Sting’s daughter Eliot Coco Sumner turns rock star

Sting’s daughter Eliot Coco Sumner turns rock star

Both 21-year-old Eliot “Coco” Sumner and her brother have followed in their famous father’s footsteps.

21-year-old Eliot “Coco” Sumner is the lead singer of indie rock band I Blame Coco and the daughter of the singularly-named musician, Sting and actress Trudie Styler. Her half-brother Joseph Sumner (whose mother is Sting’s first wife, actress Frances Tomelty) also leads his own band called Fiction Plane.

Sting and Trudie Styler’s daughter, Coco Sumner, 19, has just recorded her debut pop album, The Constant, with her band, I Blame Coco, to be released later this year. Her husky, low voice in the catchy and dark pop songs, including her new single, “Self Machine”, out in June, sounds at times uncannily like Sting. But it can’t be easy living in the shadow of a megastar dad and Sting Jr couldn’t be less of a showbiz kid. Her feelings about this unavoidable issue are made clear in an early demo, “My Name is a Stain”, when she sings “Forget my dad, you need to hear my band.”

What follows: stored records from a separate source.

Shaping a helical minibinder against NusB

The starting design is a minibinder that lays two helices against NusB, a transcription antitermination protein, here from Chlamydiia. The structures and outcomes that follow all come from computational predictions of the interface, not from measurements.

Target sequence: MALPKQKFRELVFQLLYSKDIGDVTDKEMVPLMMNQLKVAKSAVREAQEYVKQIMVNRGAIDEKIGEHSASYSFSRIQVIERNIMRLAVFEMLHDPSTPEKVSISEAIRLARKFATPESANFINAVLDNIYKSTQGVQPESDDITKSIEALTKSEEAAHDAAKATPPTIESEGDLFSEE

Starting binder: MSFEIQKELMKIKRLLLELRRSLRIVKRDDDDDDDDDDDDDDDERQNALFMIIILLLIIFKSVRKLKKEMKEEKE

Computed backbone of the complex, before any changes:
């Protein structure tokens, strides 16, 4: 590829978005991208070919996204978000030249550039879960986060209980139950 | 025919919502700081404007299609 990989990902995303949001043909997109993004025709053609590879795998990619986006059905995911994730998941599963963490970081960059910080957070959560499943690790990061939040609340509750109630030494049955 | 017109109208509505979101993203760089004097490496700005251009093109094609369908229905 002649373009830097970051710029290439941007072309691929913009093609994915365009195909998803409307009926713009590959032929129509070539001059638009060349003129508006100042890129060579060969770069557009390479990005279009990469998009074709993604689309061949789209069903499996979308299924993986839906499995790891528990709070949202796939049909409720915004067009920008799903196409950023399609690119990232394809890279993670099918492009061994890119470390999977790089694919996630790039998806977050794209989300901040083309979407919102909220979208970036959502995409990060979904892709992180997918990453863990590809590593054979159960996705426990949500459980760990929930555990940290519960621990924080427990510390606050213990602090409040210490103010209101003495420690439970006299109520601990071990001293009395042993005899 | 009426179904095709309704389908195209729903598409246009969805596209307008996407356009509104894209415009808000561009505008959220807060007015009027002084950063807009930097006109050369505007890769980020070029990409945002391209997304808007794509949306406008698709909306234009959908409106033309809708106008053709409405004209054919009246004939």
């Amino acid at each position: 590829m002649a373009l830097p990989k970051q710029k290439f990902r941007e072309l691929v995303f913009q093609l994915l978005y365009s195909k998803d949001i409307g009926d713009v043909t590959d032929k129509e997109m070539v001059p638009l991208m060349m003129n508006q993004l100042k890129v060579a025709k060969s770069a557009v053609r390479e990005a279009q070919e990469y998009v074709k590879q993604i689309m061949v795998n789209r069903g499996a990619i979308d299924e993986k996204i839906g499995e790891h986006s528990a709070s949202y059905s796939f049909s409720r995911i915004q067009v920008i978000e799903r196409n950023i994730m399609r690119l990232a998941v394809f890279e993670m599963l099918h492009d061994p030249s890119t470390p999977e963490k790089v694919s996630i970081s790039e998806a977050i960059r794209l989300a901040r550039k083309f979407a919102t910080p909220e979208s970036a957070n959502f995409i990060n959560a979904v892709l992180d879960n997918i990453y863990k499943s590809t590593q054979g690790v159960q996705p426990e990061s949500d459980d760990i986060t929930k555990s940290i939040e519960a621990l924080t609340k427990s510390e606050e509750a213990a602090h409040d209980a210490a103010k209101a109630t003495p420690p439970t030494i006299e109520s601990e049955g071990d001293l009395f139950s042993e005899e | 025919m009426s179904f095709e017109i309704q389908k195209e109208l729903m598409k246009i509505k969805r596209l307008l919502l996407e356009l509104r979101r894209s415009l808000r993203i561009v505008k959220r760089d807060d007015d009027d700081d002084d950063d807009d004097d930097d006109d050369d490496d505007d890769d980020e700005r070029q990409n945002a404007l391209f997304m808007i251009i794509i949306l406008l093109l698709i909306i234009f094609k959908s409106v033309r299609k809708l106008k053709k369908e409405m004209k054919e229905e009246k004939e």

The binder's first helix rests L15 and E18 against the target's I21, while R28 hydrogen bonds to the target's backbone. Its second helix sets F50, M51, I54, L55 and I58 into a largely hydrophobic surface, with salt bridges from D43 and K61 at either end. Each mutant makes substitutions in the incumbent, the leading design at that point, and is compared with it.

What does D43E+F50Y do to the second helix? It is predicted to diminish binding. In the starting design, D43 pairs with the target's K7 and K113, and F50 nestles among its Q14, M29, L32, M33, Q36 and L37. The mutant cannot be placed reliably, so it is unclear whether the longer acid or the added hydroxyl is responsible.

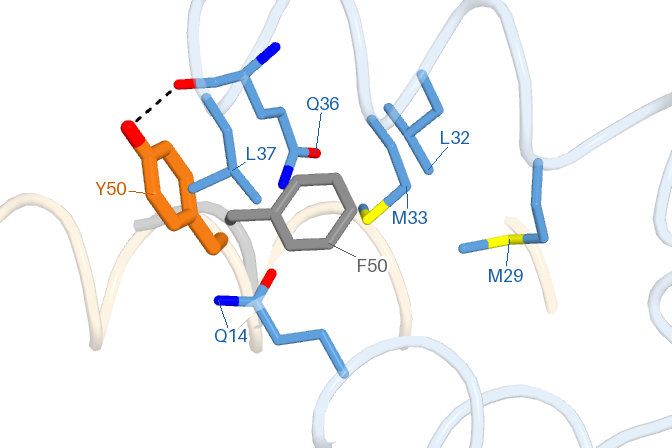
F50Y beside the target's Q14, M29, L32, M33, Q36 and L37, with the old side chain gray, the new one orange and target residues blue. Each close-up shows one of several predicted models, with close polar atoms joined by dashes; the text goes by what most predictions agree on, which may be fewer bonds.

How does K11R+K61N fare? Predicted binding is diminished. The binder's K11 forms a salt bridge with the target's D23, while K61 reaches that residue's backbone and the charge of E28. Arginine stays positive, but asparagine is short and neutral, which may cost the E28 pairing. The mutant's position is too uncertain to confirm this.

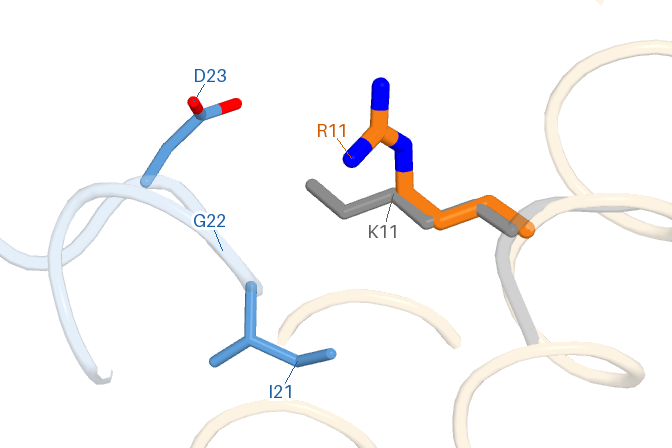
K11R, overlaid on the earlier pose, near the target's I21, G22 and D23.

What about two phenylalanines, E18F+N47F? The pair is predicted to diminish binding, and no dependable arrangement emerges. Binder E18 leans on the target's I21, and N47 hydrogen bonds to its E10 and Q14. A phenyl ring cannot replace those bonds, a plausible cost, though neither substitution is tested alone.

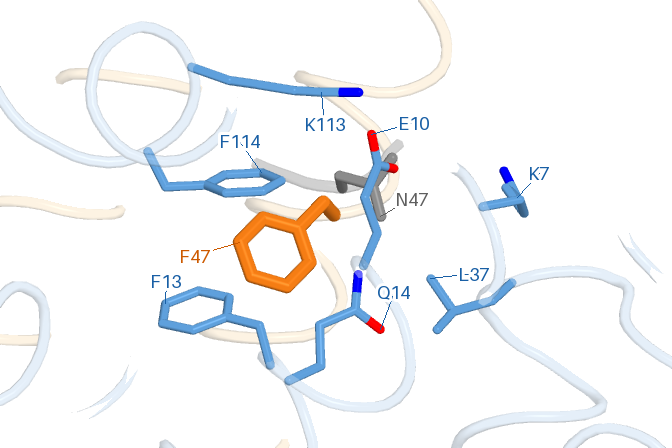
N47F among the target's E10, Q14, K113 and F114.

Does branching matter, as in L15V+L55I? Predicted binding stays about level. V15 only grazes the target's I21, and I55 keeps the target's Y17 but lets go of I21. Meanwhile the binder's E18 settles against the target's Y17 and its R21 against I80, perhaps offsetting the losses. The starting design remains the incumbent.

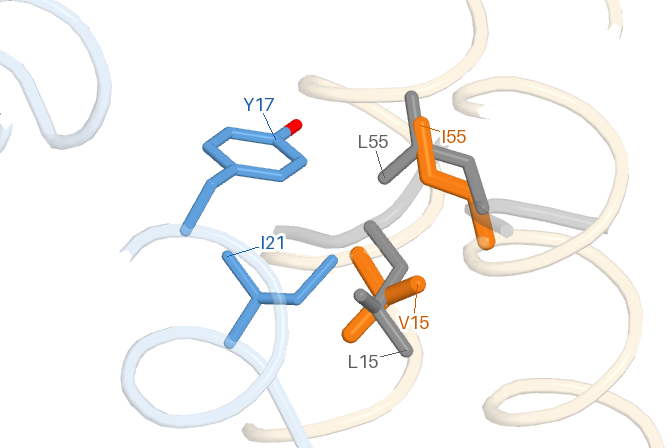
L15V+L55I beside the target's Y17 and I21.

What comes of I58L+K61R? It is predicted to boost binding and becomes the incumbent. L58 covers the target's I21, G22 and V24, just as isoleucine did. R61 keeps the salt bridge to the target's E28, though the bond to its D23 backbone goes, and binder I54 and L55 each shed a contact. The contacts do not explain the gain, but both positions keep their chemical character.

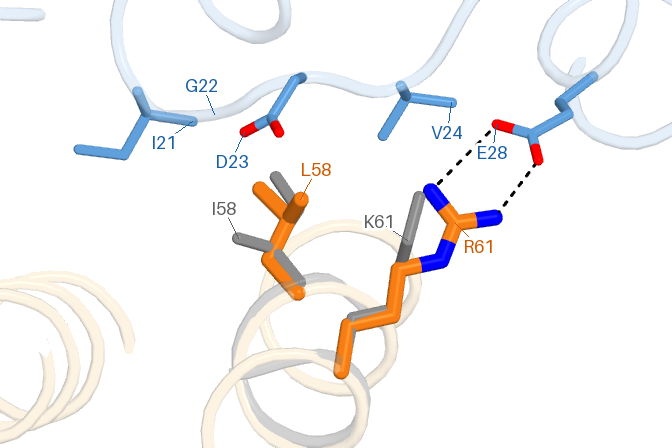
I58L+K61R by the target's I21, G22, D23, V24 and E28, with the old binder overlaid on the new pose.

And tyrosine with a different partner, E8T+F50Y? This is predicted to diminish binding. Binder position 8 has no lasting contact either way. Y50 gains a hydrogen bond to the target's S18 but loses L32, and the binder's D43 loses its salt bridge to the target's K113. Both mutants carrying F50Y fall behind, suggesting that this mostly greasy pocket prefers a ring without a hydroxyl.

Her mentors are Ian Brown, who describes her lyrics as “mega” and the rapper Plan B, who recently performed with her. She has just collaborated with Fyfe Dangerfield of The Guillemots on a limited edition vinyl version of the Neil Young classic “Only Love Can Break Your Heart” and she features on the new Sub Focus drum’n’bass single “Splash”, which is out next month.

Sting’s daughter Eliot Coco Sumner turns rock star

Preferring to sleep on friends’ sofas – although she owns a house in Victoria and has just bought a cottage in Wiltshire – she has refreshingly dirty nails and is fiercely independent, despite Sting’s estimated wealth of £180m. She started making music at the age of four, while holed up in her bedroom at the family’s sprawling Elizabethan mansion in Wiltshire, after her dad bought her a guitar, but her parent’s never heard any of it.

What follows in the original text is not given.